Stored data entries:
BEGIN

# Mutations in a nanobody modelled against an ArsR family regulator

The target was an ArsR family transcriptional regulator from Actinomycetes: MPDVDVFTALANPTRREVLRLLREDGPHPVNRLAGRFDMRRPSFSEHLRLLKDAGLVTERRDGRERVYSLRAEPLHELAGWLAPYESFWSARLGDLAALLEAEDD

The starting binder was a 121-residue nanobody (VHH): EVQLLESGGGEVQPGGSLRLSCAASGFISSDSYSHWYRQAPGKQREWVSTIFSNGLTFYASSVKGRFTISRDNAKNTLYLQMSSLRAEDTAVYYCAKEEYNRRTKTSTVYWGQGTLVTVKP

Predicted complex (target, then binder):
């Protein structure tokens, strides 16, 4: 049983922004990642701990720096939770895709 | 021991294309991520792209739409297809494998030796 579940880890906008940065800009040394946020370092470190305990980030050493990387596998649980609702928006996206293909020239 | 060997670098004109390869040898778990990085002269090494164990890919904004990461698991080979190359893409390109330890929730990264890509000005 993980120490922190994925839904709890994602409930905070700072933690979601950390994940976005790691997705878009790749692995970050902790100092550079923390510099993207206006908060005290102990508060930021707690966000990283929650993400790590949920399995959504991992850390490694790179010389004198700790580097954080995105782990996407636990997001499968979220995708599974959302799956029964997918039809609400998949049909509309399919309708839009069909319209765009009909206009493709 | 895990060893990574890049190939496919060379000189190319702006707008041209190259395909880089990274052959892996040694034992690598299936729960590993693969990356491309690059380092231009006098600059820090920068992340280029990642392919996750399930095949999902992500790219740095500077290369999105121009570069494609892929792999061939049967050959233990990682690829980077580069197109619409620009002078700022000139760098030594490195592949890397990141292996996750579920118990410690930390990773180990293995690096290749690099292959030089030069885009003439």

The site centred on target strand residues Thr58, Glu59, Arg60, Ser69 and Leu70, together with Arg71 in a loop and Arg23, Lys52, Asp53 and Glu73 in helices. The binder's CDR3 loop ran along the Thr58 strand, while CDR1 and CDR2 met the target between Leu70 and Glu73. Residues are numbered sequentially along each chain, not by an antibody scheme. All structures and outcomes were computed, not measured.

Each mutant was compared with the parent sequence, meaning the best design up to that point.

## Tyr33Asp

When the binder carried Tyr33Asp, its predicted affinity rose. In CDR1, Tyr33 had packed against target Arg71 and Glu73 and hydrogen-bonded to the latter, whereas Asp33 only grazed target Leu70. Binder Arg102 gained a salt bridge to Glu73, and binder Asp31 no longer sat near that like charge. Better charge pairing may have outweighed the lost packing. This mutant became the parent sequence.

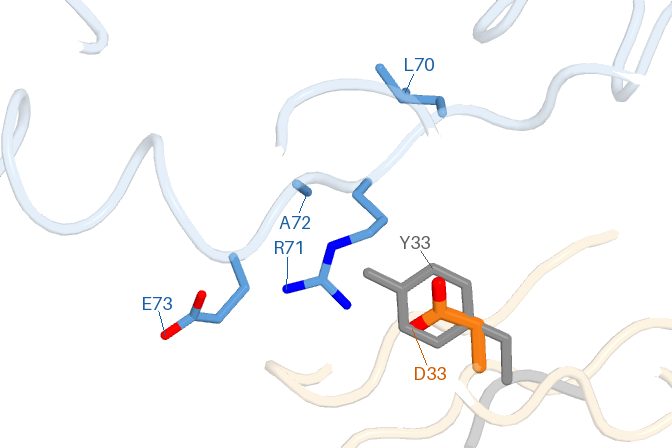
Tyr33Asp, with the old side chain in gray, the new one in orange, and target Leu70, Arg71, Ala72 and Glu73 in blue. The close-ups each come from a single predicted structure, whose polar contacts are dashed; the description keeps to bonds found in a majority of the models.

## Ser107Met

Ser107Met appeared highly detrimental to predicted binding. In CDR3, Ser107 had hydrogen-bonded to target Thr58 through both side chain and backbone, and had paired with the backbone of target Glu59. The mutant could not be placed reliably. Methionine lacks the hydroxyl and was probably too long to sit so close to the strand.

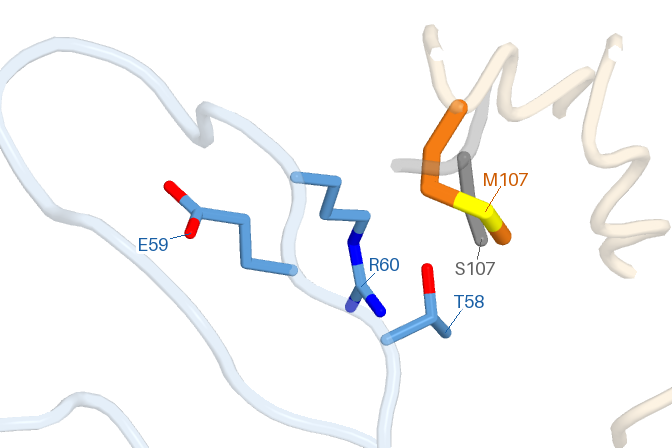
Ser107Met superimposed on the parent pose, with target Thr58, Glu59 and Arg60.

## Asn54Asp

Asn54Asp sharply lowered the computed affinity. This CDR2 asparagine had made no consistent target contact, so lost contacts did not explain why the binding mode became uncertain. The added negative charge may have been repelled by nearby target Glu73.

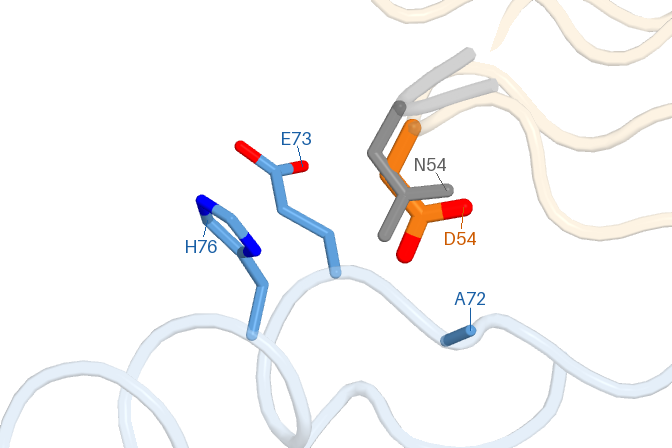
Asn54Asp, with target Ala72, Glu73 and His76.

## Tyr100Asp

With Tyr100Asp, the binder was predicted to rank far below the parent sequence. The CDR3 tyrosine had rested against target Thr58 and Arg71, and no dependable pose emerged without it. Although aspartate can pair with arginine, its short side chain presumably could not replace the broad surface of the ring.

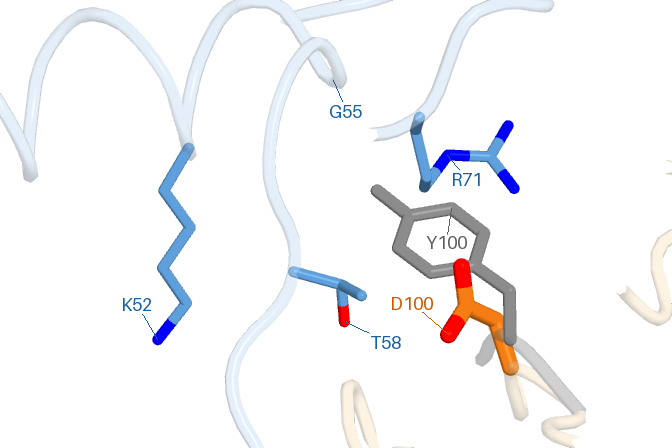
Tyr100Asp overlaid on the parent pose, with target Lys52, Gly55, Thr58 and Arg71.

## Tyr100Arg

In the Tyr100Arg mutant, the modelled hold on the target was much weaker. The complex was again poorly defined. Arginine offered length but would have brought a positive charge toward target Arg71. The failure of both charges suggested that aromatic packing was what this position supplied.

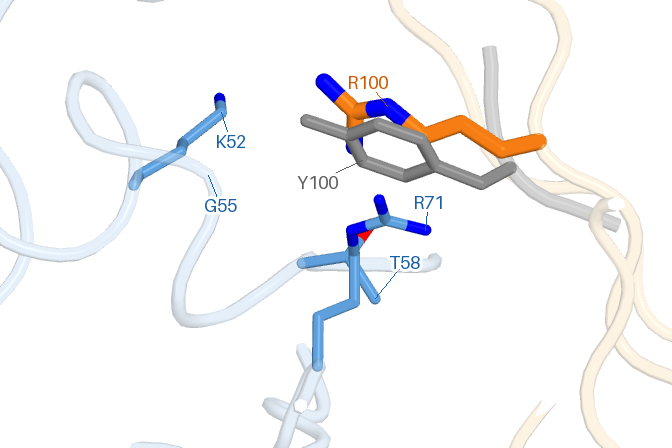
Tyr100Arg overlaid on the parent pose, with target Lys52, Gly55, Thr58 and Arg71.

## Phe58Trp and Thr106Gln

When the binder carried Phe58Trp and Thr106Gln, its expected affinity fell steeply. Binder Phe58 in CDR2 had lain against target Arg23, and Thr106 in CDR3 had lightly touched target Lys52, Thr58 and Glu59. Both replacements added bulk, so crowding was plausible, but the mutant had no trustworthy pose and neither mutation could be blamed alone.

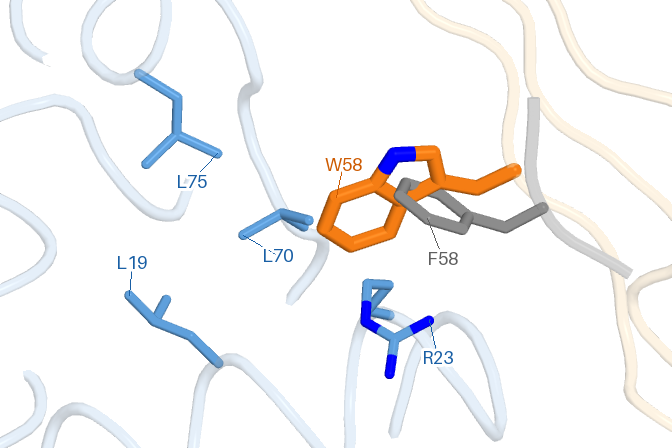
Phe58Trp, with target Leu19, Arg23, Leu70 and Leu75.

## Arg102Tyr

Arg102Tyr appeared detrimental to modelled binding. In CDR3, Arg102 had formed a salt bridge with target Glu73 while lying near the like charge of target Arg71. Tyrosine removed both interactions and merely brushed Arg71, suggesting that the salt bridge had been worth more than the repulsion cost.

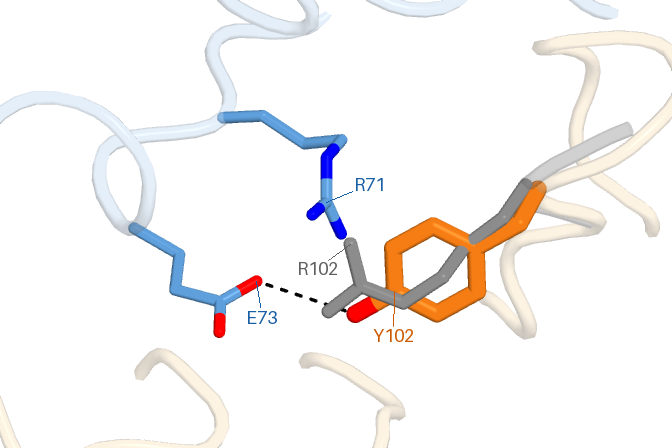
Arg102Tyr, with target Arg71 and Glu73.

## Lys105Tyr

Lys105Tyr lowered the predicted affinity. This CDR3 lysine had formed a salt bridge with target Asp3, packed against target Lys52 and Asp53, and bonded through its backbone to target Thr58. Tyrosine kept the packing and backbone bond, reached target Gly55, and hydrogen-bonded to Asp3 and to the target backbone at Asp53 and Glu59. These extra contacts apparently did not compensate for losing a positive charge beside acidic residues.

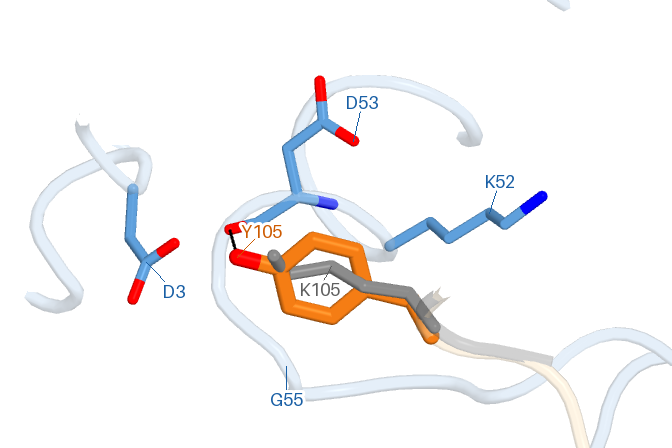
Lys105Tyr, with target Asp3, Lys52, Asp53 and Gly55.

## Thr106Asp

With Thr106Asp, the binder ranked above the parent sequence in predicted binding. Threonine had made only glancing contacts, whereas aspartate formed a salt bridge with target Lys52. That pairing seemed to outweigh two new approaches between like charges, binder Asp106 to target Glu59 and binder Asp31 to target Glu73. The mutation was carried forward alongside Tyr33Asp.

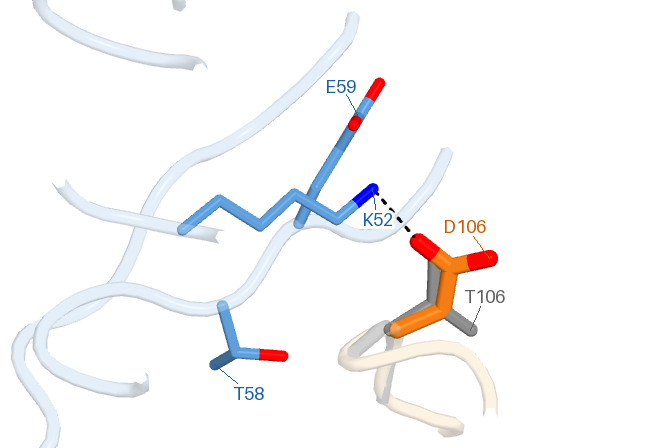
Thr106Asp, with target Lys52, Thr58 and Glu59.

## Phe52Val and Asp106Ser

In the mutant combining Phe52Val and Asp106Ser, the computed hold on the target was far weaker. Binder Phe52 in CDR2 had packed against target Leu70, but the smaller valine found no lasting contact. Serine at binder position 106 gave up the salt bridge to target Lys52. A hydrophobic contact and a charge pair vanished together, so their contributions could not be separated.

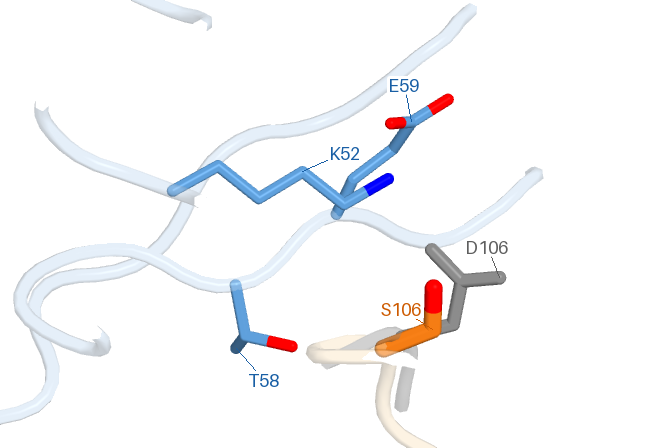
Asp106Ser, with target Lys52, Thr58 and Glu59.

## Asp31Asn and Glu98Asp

END

What to do:
Would you set down, word for word, the lines from the opening of the entries above through the line with "structure tokens, strides", both included, and no others?

Output for this exercise:
# Mutations in a nanobody modelled against an ArsR family regulator

The target was an ArsR family transcriptional regulator from Actinomycetes: MPDVDVFTALANPTRREVLRLLREDGPHPVNRLAGRFDMRRPSFSEHLRLLKDAGLVTERRDGRERVYSLRAEPLHELAGWLAPYESFWSARLGDLAALLEAEDD

The starting binder was a 121-residue nanobody (VHH): EVQLLESGGGEVQPGGSLRLSCAASGFISSDSYSHWYRQAPGKQREWVSTIFSNGLTFYASSVKGRFTISRDNAKNTLYLQMSSLRAEDTAVYYCAKEEYNRRTKTSTVYWGQGTLVTVKP

Predicted complex (target, then binder):
């Protein structure tokens, strides 16, 4: 049983922004990642701990720096939770895709 | 021991294309991520792209739409297809494998030796 579940880890906008940065800009040394946020370092470190305990980030050493990387596998649980609702928006996206293909020239 | 060997670098004109390869040898778990990085002269090494164990890919904004990461698991080979190359893409390109330890929730990264890509000005 993980120490922190994925839904709890994602409930905070700072933690979601950390994940976005790691997705878009790749692995970050902790100092550079923390510099993207206006908060005290102990508060930021707690966000990283929650993400790590949920399995959504991992850390490694790179010389004198700790580097954080995105782990996407636990997001499968979220995708599974959302799956029964997918039809609400998949049909509309399919309708839009069909319209765009009909206009493709 | 895990060893990574890049190939496919060379000189190319702006707008041209190259395909880089990274052959892996040694034992690598299936729960590993693969990356491309690059380092231009006098600059820090920068992340280029990642392919996750399930095949999902992500790219740095500077290369999105121009570069494609892929792999061939049967050959233990990682690829980077580069197109619409620009002078700022000139760098030594490195592949890397990141292996996750579920118990410690930390990773180990293995690096290749690099292959030089030069885009003439």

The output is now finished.